··· Listed records

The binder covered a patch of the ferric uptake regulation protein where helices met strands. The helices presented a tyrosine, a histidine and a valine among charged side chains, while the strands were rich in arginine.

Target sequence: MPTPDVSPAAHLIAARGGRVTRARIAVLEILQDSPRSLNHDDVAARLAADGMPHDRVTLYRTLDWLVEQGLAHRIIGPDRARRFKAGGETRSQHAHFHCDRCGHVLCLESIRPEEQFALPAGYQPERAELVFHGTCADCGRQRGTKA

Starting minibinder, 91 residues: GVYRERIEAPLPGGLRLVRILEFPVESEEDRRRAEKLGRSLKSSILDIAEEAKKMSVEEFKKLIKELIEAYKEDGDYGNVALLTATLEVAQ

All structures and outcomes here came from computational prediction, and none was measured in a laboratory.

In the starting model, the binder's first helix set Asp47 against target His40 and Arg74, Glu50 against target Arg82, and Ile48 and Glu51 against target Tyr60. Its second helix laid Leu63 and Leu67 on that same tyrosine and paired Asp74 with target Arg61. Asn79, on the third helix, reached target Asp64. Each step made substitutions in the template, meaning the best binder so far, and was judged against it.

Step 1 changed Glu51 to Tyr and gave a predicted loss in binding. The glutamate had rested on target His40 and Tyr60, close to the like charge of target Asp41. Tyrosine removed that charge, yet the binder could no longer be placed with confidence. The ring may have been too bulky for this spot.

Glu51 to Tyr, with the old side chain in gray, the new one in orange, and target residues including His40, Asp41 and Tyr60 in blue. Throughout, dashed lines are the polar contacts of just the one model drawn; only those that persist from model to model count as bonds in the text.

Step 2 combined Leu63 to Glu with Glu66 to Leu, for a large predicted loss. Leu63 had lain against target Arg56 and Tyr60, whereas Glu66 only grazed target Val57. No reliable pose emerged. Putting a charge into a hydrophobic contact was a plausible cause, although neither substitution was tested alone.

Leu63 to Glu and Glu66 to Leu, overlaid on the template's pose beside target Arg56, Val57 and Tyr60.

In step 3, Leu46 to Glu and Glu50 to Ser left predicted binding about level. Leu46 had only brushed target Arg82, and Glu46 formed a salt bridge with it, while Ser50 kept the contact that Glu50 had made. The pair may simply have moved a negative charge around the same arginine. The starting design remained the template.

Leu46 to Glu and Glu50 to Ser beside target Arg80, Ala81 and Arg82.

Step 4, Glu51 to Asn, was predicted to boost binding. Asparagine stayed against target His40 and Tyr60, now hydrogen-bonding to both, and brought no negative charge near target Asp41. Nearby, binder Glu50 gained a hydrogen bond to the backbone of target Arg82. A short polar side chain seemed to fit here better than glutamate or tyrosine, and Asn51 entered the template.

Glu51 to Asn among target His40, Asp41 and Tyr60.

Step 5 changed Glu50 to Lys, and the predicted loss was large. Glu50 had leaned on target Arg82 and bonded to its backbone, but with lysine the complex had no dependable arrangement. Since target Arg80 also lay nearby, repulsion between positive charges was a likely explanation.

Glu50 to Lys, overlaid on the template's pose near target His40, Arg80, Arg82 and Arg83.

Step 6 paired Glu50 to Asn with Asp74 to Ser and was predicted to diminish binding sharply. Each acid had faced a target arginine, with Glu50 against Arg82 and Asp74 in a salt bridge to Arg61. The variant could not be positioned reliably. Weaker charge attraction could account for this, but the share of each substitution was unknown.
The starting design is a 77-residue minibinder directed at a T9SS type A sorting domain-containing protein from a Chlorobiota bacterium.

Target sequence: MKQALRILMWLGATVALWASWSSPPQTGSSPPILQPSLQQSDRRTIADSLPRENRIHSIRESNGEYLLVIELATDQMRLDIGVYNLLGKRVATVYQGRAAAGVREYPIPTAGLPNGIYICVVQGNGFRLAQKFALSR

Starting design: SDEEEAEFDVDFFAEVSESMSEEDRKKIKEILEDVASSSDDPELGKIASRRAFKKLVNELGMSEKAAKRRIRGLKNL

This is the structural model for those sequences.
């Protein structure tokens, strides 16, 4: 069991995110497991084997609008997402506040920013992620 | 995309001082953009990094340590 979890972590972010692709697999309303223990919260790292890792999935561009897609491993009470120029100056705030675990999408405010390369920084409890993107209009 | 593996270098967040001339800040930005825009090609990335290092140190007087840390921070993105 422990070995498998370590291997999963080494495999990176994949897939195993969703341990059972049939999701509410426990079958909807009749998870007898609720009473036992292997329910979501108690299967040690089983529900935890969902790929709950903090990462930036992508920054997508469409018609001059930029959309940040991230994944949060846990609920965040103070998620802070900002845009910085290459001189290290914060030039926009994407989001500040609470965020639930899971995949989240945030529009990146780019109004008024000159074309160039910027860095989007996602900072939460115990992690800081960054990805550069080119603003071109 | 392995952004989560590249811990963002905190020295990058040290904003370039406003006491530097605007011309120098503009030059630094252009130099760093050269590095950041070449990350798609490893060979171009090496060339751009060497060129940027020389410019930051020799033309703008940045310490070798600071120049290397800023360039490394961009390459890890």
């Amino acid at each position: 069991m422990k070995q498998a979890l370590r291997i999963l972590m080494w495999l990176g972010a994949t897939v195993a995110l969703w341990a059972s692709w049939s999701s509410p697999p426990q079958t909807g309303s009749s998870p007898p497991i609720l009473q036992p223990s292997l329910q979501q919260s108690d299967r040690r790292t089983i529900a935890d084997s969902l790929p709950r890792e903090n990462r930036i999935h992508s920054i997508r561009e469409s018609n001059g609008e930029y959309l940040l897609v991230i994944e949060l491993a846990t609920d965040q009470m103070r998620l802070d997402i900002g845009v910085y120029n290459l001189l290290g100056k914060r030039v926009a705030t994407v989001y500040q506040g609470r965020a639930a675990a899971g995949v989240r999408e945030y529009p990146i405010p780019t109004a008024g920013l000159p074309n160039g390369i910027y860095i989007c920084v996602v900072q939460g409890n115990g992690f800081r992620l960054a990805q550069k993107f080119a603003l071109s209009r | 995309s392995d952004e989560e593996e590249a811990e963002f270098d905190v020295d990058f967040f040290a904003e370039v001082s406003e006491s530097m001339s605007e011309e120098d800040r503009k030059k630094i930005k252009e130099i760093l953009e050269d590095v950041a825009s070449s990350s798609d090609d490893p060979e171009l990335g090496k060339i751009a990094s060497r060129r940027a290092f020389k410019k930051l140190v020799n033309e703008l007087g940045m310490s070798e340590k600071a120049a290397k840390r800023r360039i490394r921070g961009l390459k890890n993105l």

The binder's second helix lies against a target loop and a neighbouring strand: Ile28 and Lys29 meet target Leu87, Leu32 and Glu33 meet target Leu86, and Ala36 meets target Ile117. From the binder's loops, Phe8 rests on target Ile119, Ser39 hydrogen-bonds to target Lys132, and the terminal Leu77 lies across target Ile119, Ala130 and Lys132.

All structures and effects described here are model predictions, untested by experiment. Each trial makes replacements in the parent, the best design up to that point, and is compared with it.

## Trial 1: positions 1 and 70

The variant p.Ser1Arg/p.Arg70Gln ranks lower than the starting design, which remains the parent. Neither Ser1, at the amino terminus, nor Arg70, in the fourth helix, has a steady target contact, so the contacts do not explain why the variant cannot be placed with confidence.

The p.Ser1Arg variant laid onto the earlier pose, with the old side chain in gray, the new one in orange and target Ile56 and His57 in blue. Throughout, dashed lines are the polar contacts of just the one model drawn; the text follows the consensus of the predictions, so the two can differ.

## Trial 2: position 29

······

* _Task objective_: Print exactly the lines of the listing above starting at the line containing "All structures and effects" and ending at the line containing "The variant p.Ser1Arg/p.Arg70Gln", both included.

* _Expected answer_:
All structures and effects described here are model predictions, untested by experiment. Each trial makes replacements in the parent, the best design up to that point, and is compared with it.

## Trial 1: positions 1 and 70

The variant p.Ser1Arg/p.Arg70Gln ranks lower than the starting design, which remains the parent. Neither Ser1, at the amino terminus, nor Arg70, in the fourth helix, has a steady target contact, so the contacts do not explain why the variant cannot be placed with confidence.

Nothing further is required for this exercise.